According to analyst firm IDC, printing costs account for up to three per cent of a company’s expenditure and the average company prints 1100 pages per employee per year, costing between $AU500 and $AU1500 per user. That means a business with 20 staff will spend an average of $10,000 to $30,000 a year on printing. If 40 per cent of these pages go in the bin, the costs can be significant.
What the above figures highlight is that a large proportion of printing is completely unnecessary and very costly. The good news for small and medium businesses is that while the ‘paperless’ office may be an unachievable ideal, printing less is not that hard a nut to crack. Reducing your print output and your print orphans is a powerful way to reduce costs. It’s also a far better environmental outcome than recycling.
Print audit
The challenge for many companies is the lack of ability to understand how much they are printing and who is printing what. This is where “managed print services” companies can help. For many businesses the tendency is to just buy a printer and never think about it again. By doing this, the business has no visibility into how that printer is being used, what it is being used for and whether or not there is a more efficient way to print.
A “print audit” will help a business understand its workflow and business practices. The audit process includes a physical audit that will identify the ‘orphan trays’ in the workplace, then examine the types of documents being printed, how those documents flow through the business and whether there are any problems or inefficiencies in that process.

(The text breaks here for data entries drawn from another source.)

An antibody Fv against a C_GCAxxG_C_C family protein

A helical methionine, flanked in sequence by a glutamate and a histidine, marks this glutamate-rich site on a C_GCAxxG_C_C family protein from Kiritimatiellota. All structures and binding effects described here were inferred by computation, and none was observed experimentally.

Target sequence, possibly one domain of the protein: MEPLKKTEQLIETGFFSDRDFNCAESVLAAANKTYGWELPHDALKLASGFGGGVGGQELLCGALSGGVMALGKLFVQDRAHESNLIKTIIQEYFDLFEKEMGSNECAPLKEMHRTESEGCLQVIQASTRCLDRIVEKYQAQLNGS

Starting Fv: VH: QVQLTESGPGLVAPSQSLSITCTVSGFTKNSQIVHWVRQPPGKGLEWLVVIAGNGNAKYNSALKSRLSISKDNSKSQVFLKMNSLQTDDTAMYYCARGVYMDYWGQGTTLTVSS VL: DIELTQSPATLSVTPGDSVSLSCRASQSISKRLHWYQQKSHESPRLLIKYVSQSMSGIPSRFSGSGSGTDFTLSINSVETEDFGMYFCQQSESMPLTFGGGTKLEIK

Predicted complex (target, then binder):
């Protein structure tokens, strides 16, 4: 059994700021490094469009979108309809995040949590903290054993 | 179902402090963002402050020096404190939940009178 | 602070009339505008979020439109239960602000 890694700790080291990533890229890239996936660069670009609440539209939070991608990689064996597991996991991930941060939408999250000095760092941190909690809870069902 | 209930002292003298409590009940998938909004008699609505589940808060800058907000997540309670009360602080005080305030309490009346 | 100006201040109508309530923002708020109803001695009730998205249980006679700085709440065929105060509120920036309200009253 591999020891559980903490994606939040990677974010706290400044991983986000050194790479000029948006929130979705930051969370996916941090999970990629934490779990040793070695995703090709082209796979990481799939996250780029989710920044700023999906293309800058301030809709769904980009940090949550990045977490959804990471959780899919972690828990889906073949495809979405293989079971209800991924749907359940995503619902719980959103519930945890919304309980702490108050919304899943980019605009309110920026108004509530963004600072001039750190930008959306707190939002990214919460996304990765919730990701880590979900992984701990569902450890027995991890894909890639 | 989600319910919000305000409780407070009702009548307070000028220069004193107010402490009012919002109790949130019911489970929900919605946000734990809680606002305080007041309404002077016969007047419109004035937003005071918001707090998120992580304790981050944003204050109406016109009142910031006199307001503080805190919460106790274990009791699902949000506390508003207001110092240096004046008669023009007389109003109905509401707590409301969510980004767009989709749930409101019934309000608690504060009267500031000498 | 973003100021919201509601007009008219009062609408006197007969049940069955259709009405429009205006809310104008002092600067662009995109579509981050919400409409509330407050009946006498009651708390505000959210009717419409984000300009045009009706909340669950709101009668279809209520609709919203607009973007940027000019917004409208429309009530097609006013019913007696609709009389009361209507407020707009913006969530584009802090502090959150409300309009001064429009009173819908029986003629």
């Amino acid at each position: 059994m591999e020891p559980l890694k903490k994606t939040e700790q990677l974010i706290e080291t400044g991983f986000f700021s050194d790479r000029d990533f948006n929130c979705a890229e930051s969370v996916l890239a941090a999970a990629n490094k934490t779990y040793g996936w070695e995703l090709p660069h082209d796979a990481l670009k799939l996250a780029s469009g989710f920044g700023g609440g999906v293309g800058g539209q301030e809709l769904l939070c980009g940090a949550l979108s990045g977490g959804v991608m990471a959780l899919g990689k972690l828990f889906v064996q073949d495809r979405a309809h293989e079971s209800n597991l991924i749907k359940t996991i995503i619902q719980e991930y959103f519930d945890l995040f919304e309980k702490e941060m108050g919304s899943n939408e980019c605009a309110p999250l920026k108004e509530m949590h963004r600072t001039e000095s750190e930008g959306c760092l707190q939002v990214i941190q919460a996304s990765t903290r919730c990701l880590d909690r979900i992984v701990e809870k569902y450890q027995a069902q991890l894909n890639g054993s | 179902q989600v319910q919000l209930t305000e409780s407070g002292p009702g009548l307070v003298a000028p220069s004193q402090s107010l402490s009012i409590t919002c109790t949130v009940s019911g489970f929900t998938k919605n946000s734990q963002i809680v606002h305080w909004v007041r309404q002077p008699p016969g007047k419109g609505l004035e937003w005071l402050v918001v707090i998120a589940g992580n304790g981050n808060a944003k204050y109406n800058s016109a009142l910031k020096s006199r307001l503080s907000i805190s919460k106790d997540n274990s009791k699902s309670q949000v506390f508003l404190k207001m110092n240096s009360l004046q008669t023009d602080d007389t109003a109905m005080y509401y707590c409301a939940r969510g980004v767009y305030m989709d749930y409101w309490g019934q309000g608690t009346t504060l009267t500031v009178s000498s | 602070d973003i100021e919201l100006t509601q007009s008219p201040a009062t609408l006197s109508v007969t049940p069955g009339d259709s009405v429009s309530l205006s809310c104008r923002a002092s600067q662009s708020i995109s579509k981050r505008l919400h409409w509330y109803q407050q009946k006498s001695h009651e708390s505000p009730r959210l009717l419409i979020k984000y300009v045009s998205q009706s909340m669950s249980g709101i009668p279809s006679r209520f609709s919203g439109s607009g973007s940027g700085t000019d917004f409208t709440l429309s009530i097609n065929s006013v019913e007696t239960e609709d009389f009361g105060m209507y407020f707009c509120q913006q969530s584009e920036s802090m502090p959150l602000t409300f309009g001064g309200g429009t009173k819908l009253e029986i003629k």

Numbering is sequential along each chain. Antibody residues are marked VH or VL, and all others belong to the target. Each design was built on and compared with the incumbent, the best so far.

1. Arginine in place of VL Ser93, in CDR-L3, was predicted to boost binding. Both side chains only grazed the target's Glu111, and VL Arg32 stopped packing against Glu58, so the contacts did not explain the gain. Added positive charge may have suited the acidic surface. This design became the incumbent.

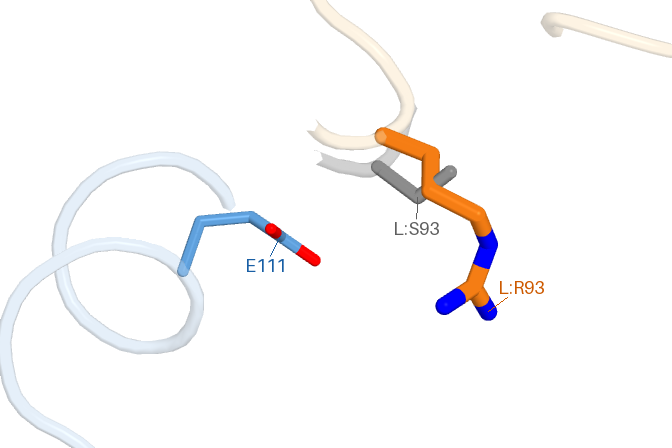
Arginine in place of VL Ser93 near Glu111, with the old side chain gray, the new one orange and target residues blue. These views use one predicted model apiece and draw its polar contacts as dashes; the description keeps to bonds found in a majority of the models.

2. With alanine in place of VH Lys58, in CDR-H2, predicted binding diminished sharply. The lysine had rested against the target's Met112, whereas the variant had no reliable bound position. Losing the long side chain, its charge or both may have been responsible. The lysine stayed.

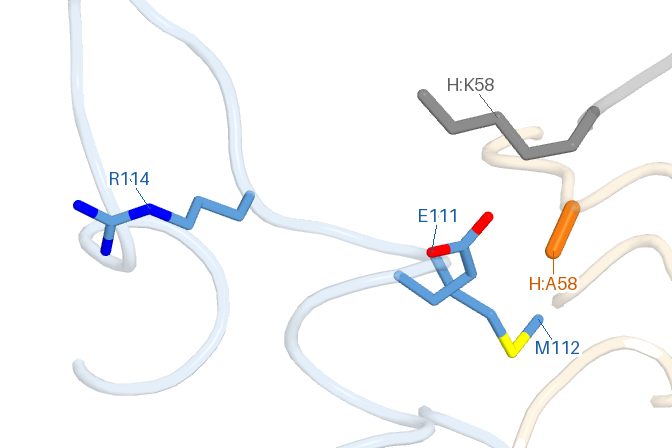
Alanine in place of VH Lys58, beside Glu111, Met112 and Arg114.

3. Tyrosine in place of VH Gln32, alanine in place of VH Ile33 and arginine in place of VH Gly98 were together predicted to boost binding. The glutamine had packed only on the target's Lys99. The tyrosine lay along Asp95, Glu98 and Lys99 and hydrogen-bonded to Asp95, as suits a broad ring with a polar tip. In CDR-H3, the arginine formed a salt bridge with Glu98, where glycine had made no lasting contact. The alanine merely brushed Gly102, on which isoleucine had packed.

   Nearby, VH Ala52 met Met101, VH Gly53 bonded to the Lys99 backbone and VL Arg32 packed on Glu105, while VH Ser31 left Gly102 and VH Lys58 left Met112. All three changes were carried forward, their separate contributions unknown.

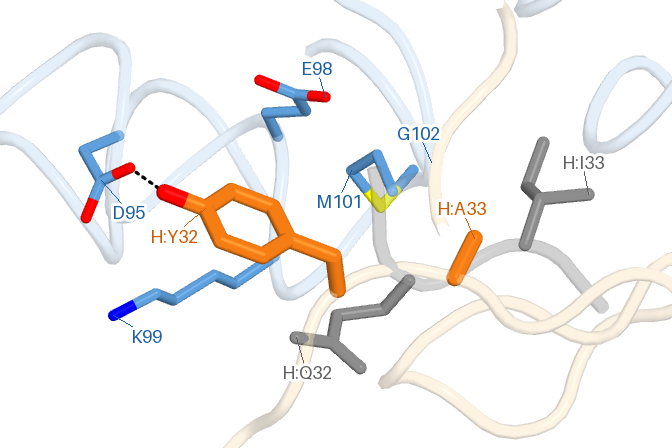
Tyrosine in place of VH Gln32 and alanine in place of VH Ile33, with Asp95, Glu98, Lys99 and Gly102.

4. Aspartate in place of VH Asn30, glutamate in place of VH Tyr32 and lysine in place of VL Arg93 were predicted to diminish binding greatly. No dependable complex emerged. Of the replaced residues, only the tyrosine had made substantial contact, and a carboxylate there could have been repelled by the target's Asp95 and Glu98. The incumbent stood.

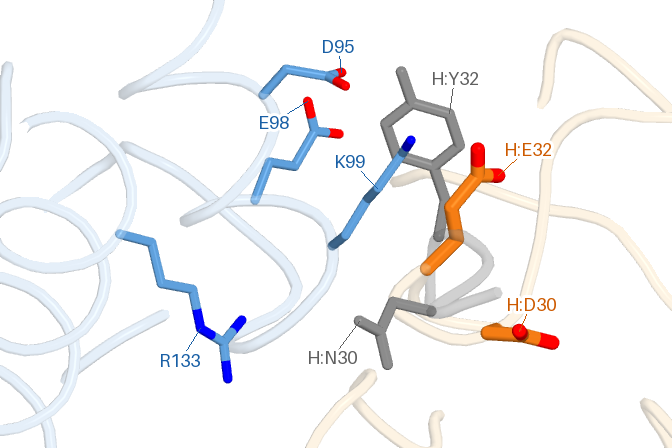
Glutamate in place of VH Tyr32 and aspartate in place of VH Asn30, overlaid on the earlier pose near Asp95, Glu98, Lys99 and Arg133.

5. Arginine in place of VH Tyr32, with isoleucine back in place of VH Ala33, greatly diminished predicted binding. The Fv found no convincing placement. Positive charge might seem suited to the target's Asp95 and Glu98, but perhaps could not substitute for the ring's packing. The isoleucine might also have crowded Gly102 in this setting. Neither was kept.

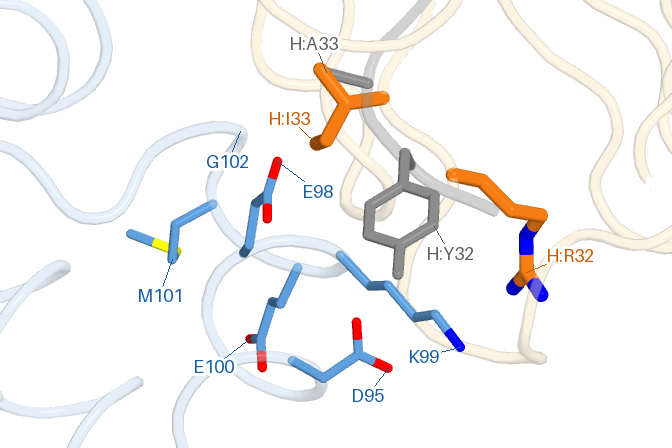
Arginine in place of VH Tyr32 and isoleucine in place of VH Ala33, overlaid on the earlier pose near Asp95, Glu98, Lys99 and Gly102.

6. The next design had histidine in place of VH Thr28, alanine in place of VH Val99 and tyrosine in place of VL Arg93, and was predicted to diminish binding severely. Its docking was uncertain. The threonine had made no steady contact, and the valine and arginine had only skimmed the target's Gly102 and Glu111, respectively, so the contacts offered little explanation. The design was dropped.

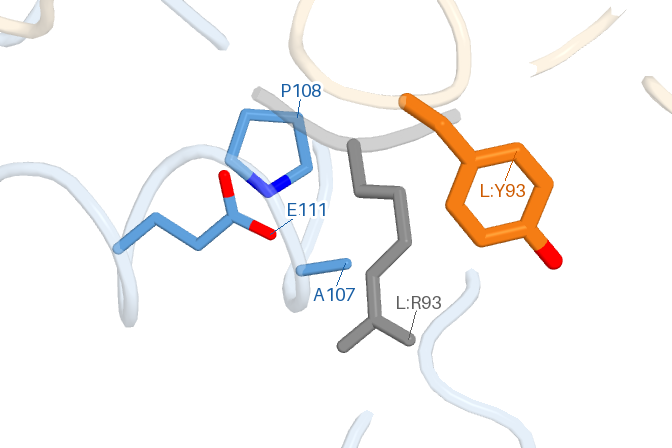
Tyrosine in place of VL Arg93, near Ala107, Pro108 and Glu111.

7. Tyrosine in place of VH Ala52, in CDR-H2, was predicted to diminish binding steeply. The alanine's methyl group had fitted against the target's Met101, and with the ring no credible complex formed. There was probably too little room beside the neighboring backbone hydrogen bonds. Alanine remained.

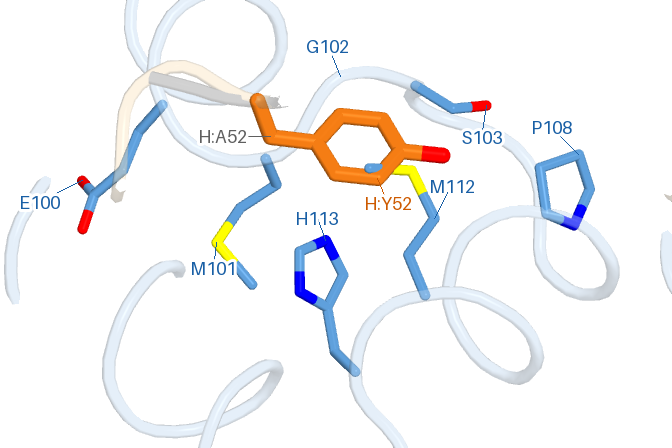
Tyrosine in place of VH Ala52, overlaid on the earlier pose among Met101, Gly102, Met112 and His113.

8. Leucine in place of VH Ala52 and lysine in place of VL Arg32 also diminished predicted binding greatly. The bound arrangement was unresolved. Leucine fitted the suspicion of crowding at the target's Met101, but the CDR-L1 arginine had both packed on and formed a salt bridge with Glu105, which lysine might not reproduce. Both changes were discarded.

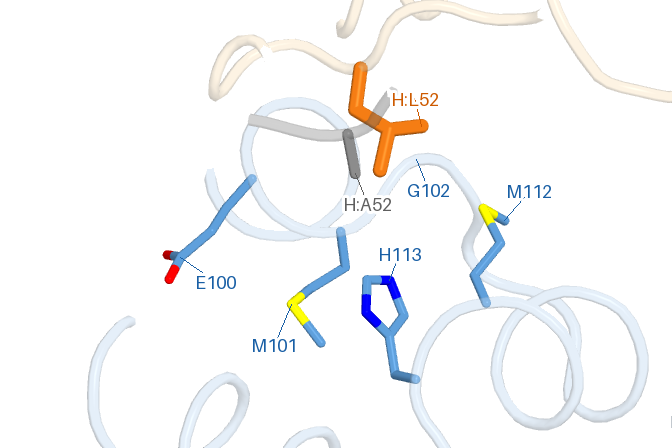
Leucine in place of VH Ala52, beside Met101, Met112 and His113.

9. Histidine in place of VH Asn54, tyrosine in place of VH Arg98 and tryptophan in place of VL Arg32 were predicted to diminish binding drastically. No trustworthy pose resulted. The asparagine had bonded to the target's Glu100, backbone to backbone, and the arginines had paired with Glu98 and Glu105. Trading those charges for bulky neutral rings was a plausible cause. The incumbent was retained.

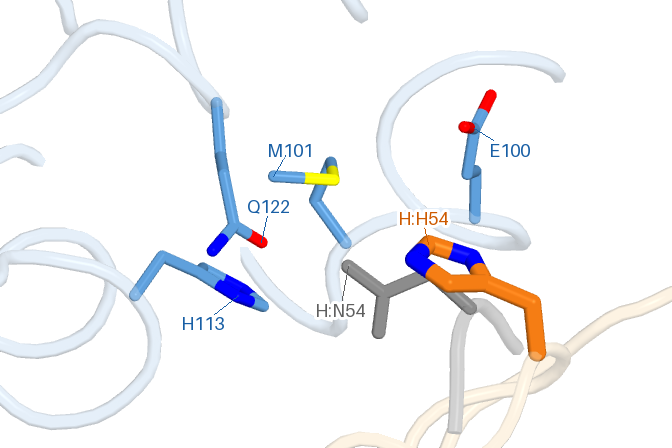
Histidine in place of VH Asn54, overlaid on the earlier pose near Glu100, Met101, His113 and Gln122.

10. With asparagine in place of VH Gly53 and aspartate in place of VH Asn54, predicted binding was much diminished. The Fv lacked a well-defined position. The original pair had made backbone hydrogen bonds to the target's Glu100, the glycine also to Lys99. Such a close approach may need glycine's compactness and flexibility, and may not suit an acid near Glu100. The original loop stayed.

After an audit, printer numbers will often be reduced, suppliers streamlined and printing minimised. Our experience suggests that printing costs can also be slashed by a quarter as a result.

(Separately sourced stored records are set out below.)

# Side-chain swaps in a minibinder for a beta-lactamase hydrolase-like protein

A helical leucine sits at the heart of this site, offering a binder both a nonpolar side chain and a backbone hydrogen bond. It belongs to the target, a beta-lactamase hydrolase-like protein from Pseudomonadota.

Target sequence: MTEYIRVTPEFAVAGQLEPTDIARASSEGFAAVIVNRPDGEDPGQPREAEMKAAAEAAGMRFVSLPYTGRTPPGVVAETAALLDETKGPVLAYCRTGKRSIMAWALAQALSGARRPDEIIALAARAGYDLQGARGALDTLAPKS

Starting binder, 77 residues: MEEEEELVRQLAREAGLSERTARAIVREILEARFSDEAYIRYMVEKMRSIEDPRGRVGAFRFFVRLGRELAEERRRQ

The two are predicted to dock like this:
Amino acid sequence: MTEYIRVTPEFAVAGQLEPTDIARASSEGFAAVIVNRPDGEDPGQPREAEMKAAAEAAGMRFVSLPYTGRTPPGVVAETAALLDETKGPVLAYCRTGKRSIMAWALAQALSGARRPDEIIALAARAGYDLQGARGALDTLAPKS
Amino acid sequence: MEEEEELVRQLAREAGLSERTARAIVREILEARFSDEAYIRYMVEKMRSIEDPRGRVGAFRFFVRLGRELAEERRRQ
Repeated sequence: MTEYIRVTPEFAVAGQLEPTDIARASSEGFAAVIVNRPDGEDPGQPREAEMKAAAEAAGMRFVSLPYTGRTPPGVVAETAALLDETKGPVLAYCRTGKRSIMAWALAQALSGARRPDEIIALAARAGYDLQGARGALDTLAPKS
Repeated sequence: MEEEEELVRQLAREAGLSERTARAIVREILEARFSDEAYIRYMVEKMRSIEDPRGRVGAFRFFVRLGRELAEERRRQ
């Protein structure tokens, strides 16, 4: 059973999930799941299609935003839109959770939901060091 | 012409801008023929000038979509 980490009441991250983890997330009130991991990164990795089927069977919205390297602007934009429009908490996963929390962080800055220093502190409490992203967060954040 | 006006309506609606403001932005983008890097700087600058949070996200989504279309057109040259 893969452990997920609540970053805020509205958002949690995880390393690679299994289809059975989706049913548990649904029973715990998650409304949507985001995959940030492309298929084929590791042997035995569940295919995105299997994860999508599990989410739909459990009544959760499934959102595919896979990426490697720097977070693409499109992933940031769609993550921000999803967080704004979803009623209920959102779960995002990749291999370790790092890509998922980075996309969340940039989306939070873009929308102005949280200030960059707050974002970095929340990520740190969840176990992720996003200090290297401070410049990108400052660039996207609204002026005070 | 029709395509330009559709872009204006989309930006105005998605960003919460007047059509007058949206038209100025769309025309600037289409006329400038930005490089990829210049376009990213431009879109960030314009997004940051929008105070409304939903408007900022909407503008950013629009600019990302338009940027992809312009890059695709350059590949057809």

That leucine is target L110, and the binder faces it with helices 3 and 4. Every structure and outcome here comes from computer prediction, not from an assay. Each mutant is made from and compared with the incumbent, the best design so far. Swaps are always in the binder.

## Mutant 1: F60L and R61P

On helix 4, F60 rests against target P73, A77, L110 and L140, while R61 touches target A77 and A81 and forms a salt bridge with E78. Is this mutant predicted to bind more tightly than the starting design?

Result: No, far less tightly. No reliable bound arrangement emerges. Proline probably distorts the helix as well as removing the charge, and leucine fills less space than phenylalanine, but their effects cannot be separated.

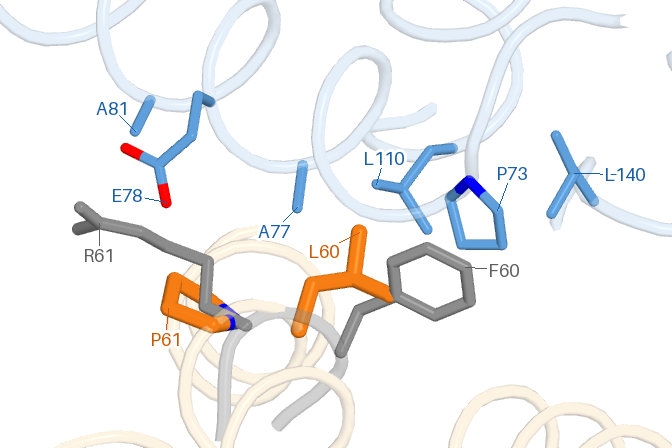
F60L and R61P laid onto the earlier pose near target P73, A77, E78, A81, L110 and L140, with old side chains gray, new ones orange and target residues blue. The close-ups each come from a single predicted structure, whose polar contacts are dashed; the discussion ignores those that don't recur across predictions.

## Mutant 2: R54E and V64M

If an audit is not something your business can undertake immediately, there are other, simpler, actions to cut your printing costs.
These steps include:
• “Hold and walk up printing” means that documents are only printed and released when the user is standing at the printer and physically releases the job.
• “Swipe and release” technology uses the swipe cards some businesses already use as security devices to release a print job only once a user is standing at the printer. The additional benefits of augmenting the swipe cards, to work with the reader on a machine, is that they can be used at multiple work sites and they provide authentication for secure printing.
• Printer mailboxes allow you to create personal output trays that can be set up for different users (up to 12 per machine) so that staff are aware of which job is theirs. Printing can then take place without the concern of different users’ documents being mixed up. Printer mailboxes mean a much lower likelihood of print outs automatically being deposited into the orphans tray and a higher chance that users will return other jobs to the owner identified on the tray.
• Smart scanning. Count the number of filing cabinets in the office. If there is more than one, you’ve probably been printing too much. Ask what the primary purpose of having the paper is. Is it to be stored or moved around the organisation? If so, it can be scanned and an electronic copy sent to file. Keeping these copies electronically means staff will be less likely to print unnecessary documents (which then get left on the printer) but rather will know to save the soft copy to file.
• Communicate. The final step that organisations can take is to simply communicate with staff about printing and the impact it has on the business and the environment. By creating a culture where printing less is a priority, staff are much more likely to think twice before printing a document.
All of the above technologies encourage staff to make a conscious decision about what they are printing and what it will be used for.